No. of Carriers		One Carrier	Two Carriers
Carrier	Size of one carrier (tons)	15,000	9000
	CAPEX ($)	51.7 M	76.2 M
	Capital Recovery Cost ($)	2.8 M	4.0 M
	OPEX ($)	4.4 M	6.0 M
	Annual cost of carrier ($)	7.2 M	10.0 M
Terminal	No. of storage tanks	7	4
	Size of storage tank (tons)	3800	4500
	CAPEX of Storage tanks ($)	14.9 M	9.5 M
	Capital Recovery Cost ($)	1.0 M	0.6 M
	OPEX of storage tanks ($)	0.7 M	0.5 M
	Annual cost of storage tanks ($)	1.7 M	1.1 M
Total	Sum of annual costs of carriers and storage tanks at terminal ($)	8.8 M	11.0 M

. As shown in Table 2, the annual cost of one carrier is $7.2 million, which is 72% of the cost of two carriers. However, if the storage tank cost is included, the total annual cost when operating one carrier increases to 80% of the total annual cost when operating two carriers. This is due to the increased number of storage tanks at the terminal when operating one carrier. The results show that the number of carriers is very closely related to the terminal design. Therefore, to make an accurate economic evaluation, it is necessary to consider the design parameters of carriers and terminal simultaneously.

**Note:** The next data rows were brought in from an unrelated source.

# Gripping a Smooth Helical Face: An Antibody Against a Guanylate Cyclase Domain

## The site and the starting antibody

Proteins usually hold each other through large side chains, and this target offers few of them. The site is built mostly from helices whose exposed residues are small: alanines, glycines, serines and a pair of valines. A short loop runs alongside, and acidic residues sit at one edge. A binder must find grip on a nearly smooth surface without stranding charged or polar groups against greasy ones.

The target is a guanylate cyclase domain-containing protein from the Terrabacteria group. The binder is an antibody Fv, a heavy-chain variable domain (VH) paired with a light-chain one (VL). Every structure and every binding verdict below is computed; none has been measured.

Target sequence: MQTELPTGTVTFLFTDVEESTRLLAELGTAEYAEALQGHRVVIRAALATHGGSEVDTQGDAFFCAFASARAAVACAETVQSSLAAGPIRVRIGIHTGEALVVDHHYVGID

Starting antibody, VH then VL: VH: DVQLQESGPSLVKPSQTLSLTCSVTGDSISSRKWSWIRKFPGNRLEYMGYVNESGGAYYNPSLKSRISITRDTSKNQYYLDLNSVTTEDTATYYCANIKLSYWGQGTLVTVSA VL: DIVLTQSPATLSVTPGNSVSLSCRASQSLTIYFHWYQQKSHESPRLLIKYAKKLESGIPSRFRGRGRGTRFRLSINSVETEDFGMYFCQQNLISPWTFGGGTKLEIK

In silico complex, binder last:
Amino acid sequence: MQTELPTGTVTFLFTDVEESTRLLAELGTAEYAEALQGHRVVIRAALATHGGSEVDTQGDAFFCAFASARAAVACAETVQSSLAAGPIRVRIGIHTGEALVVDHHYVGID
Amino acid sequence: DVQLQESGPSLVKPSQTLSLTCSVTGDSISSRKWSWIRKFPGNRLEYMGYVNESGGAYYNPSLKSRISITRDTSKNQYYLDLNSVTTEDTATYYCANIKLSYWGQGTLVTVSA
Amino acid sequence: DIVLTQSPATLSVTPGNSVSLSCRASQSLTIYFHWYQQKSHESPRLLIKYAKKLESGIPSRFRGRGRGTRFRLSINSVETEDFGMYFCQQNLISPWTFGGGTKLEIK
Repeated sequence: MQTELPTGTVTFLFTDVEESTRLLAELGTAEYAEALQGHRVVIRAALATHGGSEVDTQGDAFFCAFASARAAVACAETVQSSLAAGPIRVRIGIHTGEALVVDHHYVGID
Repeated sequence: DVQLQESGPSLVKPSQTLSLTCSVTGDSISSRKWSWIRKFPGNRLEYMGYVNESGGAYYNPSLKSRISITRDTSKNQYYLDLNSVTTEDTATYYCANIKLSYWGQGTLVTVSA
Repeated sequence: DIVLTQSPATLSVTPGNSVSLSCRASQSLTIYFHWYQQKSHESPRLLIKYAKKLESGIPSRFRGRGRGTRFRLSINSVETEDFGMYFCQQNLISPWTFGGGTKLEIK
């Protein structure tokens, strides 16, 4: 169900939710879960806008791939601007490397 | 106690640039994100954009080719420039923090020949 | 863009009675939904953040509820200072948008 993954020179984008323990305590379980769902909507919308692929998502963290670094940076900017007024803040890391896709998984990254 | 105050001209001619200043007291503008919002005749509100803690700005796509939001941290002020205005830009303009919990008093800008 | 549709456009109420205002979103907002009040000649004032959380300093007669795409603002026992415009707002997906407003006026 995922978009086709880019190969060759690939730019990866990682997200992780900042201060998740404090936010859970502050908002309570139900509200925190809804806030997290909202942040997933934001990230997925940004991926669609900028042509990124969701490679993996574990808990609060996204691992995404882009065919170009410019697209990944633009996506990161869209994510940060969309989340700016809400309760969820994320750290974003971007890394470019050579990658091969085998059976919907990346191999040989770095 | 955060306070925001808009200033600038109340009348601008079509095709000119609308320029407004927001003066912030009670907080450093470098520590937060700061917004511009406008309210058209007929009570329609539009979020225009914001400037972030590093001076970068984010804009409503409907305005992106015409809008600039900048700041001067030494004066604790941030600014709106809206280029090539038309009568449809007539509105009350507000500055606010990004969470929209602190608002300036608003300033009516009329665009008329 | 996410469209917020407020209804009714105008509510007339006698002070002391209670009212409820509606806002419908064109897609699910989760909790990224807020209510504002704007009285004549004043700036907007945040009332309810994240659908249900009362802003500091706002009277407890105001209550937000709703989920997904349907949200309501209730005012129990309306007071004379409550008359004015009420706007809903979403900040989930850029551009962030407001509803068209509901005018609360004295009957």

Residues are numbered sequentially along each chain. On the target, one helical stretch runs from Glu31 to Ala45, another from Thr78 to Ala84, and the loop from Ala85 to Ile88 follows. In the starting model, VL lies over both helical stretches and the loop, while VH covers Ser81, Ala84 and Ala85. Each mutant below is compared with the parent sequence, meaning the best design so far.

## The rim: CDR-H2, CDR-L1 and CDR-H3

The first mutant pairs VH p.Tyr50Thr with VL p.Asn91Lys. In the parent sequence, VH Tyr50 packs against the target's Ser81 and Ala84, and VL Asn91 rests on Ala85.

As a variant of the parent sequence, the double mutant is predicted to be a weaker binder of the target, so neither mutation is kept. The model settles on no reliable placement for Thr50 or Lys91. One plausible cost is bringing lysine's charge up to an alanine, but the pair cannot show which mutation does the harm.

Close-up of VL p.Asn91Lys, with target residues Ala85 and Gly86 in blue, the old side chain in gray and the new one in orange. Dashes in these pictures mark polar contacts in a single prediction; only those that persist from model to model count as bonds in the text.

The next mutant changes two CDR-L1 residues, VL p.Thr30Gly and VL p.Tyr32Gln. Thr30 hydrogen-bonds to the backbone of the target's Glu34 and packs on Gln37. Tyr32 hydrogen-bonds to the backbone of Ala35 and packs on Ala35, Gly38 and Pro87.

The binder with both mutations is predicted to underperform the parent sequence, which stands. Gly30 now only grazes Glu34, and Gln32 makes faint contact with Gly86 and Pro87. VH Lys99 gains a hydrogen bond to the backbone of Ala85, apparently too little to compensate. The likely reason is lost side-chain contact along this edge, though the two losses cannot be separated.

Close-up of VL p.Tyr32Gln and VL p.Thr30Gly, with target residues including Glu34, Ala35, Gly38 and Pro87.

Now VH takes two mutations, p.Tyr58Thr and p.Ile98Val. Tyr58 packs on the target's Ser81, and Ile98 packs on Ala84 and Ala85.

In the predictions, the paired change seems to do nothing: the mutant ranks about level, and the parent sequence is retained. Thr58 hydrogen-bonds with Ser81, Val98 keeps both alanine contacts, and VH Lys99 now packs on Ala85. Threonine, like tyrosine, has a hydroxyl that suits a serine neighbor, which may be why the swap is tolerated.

It is still economical to operate one carrier even if the cost of the terminal increases. If the carrier’s failure rate can be reduced to very low values, operating one carrier would be a good option. Adopting novel technologies such as prognostics and health management which have been emerging recently, can minimize unexpected failure of carriers.

6. Conclusions

In this study, we aimed to derive the configuration and the operational concept of a CO₂ terminal that connects CO₂ carriers and an offshore pipeline using the SEP. This paper helps understanding a basic concept of a CO₂ terminal. In addition it clearly shows how system engineering process is applied. The following points were derived by conducting the SEP:

(1)

FFBD was used to identify the seven basic functions of the CO₂ terminal: ‘Unload LCO₂′, ‘Load VCO₂′, ‘Receive LCO₂′, ‘Store LCO₂′, ‘Transmit LCO₂′, ‘Generate VCO₂′, and ‘Increase LCO₂ T&P’. Then, IDEF0 was used to identify the correlation between these functions.

(2)

The short and repetitive CO₂ carrier transport affects the configuration of the CO₂ terminal. The CO₂ terminal here is operated with a three-day cycle and at least four 4500-ton storage tanks are needed. The four tanks allow for continuous CO₂ transmission to an offshore pipeline even if a CO₂ carrier could not arrive at the CO₂ terminal due to the bad weather for 2.5 days. This operational concept of a CO₂ terminal was verified by the TLA.

(3)

A process flow block diagram was derived from the results of the functional analysis and design synthesis. The configuration of the CO₂ terminal consists of a CO₂ loading/unloading part, an LCO₂ transmission part, and a VCO₂ treatment part. These results were used in the subsequent design phase.

(4)

In this study, VCO₂ is required for two purposes. The first is for filling the carrier cargo tank with VCO₂ when unloading LCO₂ from the CO₂ carrier. In this case, the required VCO₂ is covered by displaced VCO₂ as LCO₂ fills the storage tanks in the terminal. The second purpose is for controlling the pressure in the storage tank that is transmitting LCO₂ to offshore pipelines. The required VCO₂ is supplied from BOG from the other three storage tanks and vaporized CO₂ from the small portion of discharged LCO₂.

(5)

The comparison of our results with an LNG terminal indicated that a vaporizer is important in the CO₂ terminal. As mentioned above, the BOG alone cannot meet the required amount for discharging the VCO₂ in a storage tank. Therefore, it is necessary to pay more attention to vaporization rather than reliquefaction in the CO₂ terminal. The CO₂ terminal requires multiple small-sized storage tanks, unlike the LNG terminal.

(6)

Major design factors, such as the number and capacity of storage tanks at terminal, change depending on the number of carriers. Therefore, in order to minimize costs, the design parameters of the carrier and the terminal must be considered simultaneously.